Some 17 years ago, Mrs Dole underwent a period of inner turmoil and self-assessment. She tells the religious groups to whom she often speaks that "my life was threatened with spiritual starvation" and that she had to choose between career ambition and spiritual devotion. "There came a time when I had to confront what commitment to God is all about," Mrs Dole tells audiences.
She now travels with a turquoise leather Bible. In 1996, campaigning for her husband, she turned to a reporter who was accompanying her and asked: "Is God important in your life?"
But Mrs Dole's halo will come under tough scrutiny in a bruising national campaign. And she will have some serious explaining to do about her tenure, since 1991, as the $200,000 president of the American Red Cross, a position she announced she was leaving this week to consider her future.
The American Red Cross is a huge organisation, with an annual budget of $2.2 billion and 31,000 paid staff.
In the 1980s, Red Cross blood banks came under much criticism for failing to administer tests to detect HIV in blood. A number of people were infected with tainted blood during blood transfusions during routine surgeries, and many died. Lawsuits were filed, and most settlements were made with confidentiality agreements that prevented the details from being made public.
In one such lawsuit filed in Los Angeles a well-known television producer, whose mother had died from a tainted transfusion during surgery, produced evidence the Red Cross had made an administrative decision not to test all blood because it was too expensive. (The cost would have been about $33 per test at the time.)
The controversy proved too much, and the Red Cross eventually promised to ensure the safety of the nation's blood supply. It has done so, but imperfectly.
In June 1991, the Red Cross closed a laboratory in Portland, Oregon, for allegedly supplying HIV-tainted blood to local hospitals. The Red Cross took the action only a day after a man who had been infected sued for $10 million.
Earlier, the Red Cross had refused to shut the facility, even after the Food and Drug Administration threatened to close it, citing lax record-keeping as one of the ways infective blood could find its way to hospitals.

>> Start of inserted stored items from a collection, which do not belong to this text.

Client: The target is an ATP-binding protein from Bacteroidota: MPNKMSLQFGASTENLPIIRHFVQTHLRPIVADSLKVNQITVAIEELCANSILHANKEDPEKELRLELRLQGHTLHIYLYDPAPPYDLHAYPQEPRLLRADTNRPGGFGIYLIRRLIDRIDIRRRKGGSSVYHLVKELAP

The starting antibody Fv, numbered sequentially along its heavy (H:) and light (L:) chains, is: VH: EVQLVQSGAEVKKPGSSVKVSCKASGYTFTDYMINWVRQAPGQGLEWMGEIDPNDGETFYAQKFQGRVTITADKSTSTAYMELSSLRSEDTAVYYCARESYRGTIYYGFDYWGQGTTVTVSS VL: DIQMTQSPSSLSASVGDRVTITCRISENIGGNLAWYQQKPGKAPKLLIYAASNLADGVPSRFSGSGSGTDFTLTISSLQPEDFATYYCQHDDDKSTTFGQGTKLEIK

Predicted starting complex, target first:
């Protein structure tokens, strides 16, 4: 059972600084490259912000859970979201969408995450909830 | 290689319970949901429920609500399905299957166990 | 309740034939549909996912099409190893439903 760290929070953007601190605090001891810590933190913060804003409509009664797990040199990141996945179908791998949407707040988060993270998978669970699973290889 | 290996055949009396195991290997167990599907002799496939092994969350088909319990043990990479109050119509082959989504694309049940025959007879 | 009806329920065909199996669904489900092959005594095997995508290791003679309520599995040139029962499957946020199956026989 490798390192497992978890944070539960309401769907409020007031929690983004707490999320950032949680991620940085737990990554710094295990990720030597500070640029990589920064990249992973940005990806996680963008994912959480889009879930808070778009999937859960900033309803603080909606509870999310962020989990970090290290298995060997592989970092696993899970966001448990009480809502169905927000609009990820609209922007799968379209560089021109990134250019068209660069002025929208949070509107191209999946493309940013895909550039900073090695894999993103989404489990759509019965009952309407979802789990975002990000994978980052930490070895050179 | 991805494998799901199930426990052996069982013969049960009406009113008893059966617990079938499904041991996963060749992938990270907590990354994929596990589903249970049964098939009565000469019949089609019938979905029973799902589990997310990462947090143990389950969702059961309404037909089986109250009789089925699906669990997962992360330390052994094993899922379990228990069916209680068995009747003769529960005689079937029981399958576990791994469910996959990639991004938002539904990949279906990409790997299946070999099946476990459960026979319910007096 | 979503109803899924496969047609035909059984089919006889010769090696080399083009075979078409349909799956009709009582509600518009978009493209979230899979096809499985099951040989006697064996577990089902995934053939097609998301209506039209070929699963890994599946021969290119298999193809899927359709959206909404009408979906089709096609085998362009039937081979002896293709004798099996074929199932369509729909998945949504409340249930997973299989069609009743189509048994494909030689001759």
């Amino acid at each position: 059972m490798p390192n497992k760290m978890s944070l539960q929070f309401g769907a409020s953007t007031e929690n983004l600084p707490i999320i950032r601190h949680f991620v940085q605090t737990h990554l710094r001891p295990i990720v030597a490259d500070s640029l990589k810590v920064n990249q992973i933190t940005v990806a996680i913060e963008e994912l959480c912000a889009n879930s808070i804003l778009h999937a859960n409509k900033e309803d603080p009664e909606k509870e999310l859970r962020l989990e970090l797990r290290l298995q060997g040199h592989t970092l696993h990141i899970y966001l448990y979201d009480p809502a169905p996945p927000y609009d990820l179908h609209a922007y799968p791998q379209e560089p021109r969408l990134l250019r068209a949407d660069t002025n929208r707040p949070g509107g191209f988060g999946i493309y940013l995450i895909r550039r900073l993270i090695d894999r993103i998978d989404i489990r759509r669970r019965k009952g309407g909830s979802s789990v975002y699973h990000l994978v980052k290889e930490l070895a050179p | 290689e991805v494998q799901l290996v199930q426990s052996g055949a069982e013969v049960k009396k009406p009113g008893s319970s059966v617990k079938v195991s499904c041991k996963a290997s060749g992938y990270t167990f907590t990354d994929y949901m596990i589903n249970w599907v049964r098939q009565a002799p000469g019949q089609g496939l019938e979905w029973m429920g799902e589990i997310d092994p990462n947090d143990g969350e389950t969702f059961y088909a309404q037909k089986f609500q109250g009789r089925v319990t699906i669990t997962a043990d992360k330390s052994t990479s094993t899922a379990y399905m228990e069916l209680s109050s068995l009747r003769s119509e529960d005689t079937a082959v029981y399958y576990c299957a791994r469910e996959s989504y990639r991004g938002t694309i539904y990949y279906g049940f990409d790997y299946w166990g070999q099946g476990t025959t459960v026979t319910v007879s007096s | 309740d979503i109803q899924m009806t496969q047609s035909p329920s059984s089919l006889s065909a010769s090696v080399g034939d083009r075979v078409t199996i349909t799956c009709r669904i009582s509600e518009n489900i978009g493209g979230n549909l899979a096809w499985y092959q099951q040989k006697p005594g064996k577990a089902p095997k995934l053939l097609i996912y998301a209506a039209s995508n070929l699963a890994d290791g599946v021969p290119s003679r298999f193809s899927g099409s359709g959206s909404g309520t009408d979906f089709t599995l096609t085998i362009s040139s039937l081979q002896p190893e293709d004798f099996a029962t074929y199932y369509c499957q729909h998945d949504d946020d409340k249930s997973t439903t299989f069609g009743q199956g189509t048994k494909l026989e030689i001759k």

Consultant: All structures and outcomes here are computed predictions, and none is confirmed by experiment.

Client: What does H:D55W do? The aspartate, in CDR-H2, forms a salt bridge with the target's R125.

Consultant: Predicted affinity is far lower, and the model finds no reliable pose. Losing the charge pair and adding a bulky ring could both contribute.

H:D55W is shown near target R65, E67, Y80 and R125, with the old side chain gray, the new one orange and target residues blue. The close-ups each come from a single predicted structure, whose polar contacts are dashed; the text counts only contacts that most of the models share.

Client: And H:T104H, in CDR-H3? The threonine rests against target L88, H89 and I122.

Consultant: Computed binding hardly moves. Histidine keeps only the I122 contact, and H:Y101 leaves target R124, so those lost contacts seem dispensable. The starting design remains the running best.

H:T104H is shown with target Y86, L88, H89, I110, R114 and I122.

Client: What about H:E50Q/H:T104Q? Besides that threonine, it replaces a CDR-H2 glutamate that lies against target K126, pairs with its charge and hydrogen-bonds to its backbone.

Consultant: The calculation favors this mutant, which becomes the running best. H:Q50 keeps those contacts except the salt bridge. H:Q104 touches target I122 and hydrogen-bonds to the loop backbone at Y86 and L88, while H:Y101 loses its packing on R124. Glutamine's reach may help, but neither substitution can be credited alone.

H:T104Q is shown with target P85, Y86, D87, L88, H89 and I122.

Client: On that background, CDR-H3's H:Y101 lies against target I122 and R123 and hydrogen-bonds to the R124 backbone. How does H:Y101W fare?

There will be other minefields that will bring into question Mrs Dole's commitments to public health. Both Elizabeth and Bob Dole are closely aligned with the tobacco industry. Mr Dole's former chief of staff, Roderick DeArment, is a senior partner in the law firm representing the major tobacco companies in their fight against regulation.
In 1996, Mr Dole received more than $330,000 in campaign donations from those companies.

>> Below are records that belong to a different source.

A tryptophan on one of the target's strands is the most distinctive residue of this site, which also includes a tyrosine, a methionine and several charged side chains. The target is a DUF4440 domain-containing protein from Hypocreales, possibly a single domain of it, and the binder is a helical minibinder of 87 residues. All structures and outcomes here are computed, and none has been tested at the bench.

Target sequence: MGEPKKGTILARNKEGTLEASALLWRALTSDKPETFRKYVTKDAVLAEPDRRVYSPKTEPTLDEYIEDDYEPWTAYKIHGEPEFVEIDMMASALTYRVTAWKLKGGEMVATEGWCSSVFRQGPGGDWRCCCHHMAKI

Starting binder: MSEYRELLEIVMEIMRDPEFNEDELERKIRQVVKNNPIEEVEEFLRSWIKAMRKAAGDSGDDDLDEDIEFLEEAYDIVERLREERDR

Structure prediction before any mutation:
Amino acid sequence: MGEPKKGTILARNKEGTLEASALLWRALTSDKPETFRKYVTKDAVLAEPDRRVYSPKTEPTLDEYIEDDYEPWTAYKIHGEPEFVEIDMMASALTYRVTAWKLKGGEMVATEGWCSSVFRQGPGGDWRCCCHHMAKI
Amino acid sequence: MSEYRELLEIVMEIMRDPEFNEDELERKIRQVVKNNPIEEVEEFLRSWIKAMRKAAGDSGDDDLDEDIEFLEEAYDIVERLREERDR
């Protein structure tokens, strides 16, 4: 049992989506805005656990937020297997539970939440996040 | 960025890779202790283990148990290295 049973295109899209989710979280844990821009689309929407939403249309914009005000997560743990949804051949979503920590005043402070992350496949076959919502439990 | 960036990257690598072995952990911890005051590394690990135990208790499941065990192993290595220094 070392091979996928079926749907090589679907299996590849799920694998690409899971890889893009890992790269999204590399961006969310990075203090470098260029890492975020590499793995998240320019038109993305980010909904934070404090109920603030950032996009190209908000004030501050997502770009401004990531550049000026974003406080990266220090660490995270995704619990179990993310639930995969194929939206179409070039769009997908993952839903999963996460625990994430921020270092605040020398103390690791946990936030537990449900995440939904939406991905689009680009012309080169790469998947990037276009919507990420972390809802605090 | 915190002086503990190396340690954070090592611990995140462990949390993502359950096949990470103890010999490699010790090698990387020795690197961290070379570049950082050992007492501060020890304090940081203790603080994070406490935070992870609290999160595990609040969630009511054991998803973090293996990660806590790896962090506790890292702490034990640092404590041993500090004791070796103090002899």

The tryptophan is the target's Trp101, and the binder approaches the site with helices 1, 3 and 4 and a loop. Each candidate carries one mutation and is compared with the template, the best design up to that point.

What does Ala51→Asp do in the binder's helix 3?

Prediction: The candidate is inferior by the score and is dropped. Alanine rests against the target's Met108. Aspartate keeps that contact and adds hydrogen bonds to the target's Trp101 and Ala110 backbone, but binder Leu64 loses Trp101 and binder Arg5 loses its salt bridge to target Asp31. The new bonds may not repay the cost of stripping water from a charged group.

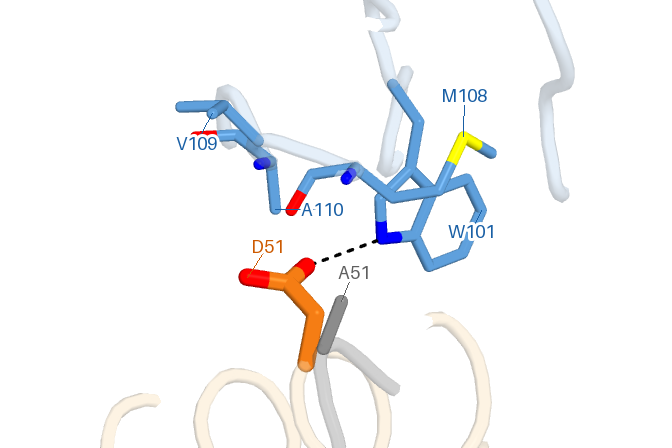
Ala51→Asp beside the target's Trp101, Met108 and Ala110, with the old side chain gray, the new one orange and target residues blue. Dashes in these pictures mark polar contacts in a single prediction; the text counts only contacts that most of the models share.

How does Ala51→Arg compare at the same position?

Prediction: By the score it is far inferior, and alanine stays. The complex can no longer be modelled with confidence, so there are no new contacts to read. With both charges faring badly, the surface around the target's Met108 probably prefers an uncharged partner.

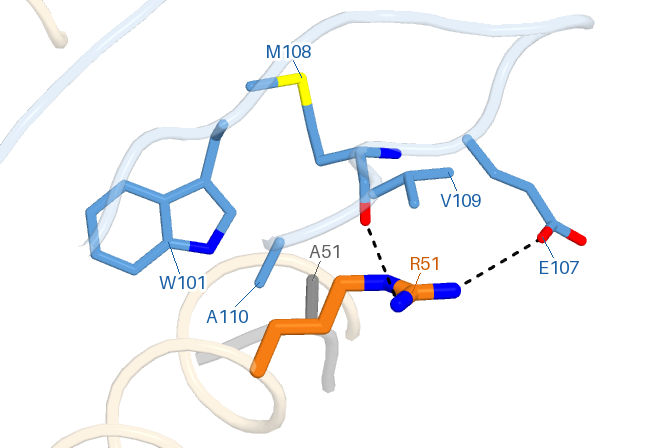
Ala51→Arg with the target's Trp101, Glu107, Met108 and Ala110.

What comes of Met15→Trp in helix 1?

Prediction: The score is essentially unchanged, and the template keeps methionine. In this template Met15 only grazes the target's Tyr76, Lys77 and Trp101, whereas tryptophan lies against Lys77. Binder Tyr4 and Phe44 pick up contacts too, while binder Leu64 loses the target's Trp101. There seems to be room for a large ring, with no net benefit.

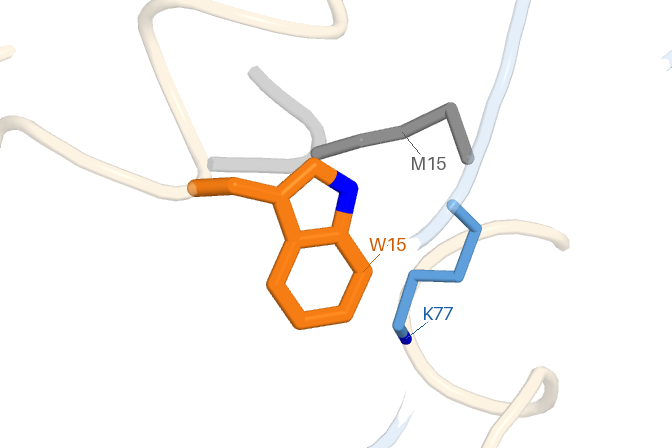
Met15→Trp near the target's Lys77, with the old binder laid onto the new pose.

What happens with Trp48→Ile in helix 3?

But what about Elizabeth? In 1987, while serving as Transportation Secretary in the Cabinet, Mrs Dole refused to ban smoking on airplanes, ignoring recommendations from the US Surgeon General and the national Academy of Sciences.

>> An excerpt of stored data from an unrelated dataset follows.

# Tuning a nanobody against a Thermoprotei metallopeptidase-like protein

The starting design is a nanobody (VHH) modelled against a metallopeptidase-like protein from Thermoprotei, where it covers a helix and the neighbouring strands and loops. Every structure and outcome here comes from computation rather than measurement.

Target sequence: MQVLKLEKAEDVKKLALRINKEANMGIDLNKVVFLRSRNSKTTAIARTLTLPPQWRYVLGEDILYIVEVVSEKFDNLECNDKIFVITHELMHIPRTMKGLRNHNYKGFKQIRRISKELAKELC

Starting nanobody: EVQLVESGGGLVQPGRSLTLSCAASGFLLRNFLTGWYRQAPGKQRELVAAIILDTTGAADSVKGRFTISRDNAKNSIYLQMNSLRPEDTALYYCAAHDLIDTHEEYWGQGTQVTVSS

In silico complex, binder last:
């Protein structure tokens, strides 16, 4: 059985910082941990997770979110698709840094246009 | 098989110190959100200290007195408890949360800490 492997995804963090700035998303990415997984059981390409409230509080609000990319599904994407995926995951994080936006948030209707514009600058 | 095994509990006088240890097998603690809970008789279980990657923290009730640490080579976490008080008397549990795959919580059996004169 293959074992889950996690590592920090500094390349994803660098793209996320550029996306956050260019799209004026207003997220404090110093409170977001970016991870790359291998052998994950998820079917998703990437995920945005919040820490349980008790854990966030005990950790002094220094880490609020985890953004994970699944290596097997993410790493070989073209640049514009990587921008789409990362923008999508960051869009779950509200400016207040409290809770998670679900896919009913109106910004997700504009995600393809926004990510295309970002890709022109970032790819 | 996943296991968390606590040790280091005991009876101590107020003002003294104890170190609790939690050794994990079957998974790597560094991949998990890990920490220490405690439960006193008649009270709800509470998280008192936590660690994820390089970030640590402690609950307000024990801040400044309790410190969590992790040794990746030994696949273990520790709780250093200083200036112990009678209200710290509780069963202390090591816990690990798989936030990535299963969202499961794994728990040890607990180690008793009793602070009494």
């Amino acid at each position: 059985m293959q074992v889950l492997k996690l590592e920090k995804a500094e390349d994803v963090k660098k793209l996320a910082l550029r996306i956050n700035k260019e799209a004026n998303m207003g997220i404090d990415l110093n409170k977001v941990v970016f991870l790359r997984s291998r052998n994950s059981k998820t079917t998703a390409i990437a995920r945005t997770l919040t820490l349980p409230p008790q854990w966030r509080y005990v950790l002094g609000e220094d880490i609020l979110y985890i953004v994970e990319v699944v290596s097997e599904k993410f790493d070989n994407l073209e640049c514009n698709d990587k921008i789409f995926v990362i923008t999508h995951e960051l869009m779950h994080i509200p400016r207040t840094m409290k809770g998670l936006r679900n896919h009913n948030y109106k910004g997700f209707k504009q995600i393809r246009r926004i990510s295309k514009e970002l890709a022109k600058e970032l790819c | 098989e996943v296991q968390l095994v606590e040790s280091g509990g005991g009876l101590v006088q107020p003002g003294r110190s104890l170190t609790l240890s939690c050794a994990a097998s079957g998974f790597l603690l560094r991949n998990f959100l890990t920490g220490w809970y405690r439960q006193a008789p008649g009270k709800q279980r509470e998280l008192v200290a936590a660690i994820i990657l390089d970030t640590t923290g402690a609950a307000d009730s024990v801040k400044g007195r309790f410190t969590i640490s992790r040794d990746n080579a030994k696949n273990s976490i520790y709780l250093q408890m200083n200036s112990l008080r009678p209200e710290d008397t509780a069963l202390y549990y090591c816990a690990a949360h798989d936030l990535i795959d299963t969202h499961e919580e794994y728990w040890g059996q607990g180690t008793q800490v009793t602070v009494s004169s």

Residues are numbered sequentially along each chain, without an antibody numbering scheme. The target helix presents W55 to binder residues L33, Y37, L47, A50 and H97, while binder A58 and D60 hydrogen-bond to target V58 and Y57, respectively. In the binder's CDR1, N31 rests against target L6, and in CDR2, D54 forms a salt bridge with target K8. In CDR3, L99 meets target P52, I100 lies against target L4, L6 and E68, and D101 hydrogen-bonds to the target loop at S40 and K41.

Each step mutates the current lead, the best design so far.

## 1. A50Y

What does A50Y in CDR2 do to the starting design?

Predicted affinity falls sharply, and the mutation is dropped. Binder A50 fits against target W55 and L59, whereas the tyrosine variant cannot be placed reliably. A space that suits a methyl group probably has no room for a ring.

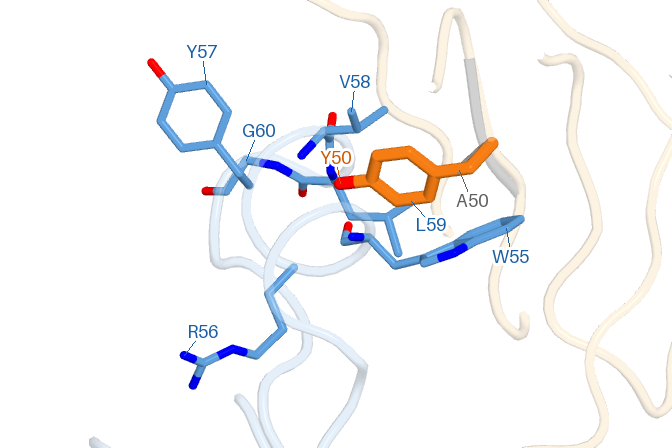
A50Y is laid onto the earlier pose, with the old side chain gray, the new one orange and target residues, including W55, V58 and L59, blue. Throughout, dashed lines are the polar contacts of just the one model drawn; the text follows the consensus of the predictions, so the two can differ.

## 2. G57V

Moreover, the tobacco companies have escalated their contributions to the Red Cross during her tenure. From 1990 to 1995, the three leading tobacco companies donated $231,427 to the Red Cross. In 1995 alone, as anti-tobacco sentiment was growing and calls for regulation were increasing in Congress, they donated $265,530 to the Red Cross.
In contrast to the polished image of the Red Cross, there is the reality of how efficient its delivery of services really is. In Honduras in the aftermath of Hurricane Mitch, there was minimal Red Cross presence on the streets and in rural communities. Many asked: "Where is the Red Cross?"
Late last year, the Minnesota Attorney General issued a scathing report accusing the organisation of failing to deliver relief to flood victims in the 1997 Red River valley floods.
Mrs Dole, who has never been elected to public office, will find a presidential campaign unlike any other appointment. She will face these and other uncomfortable questions if she decides to run.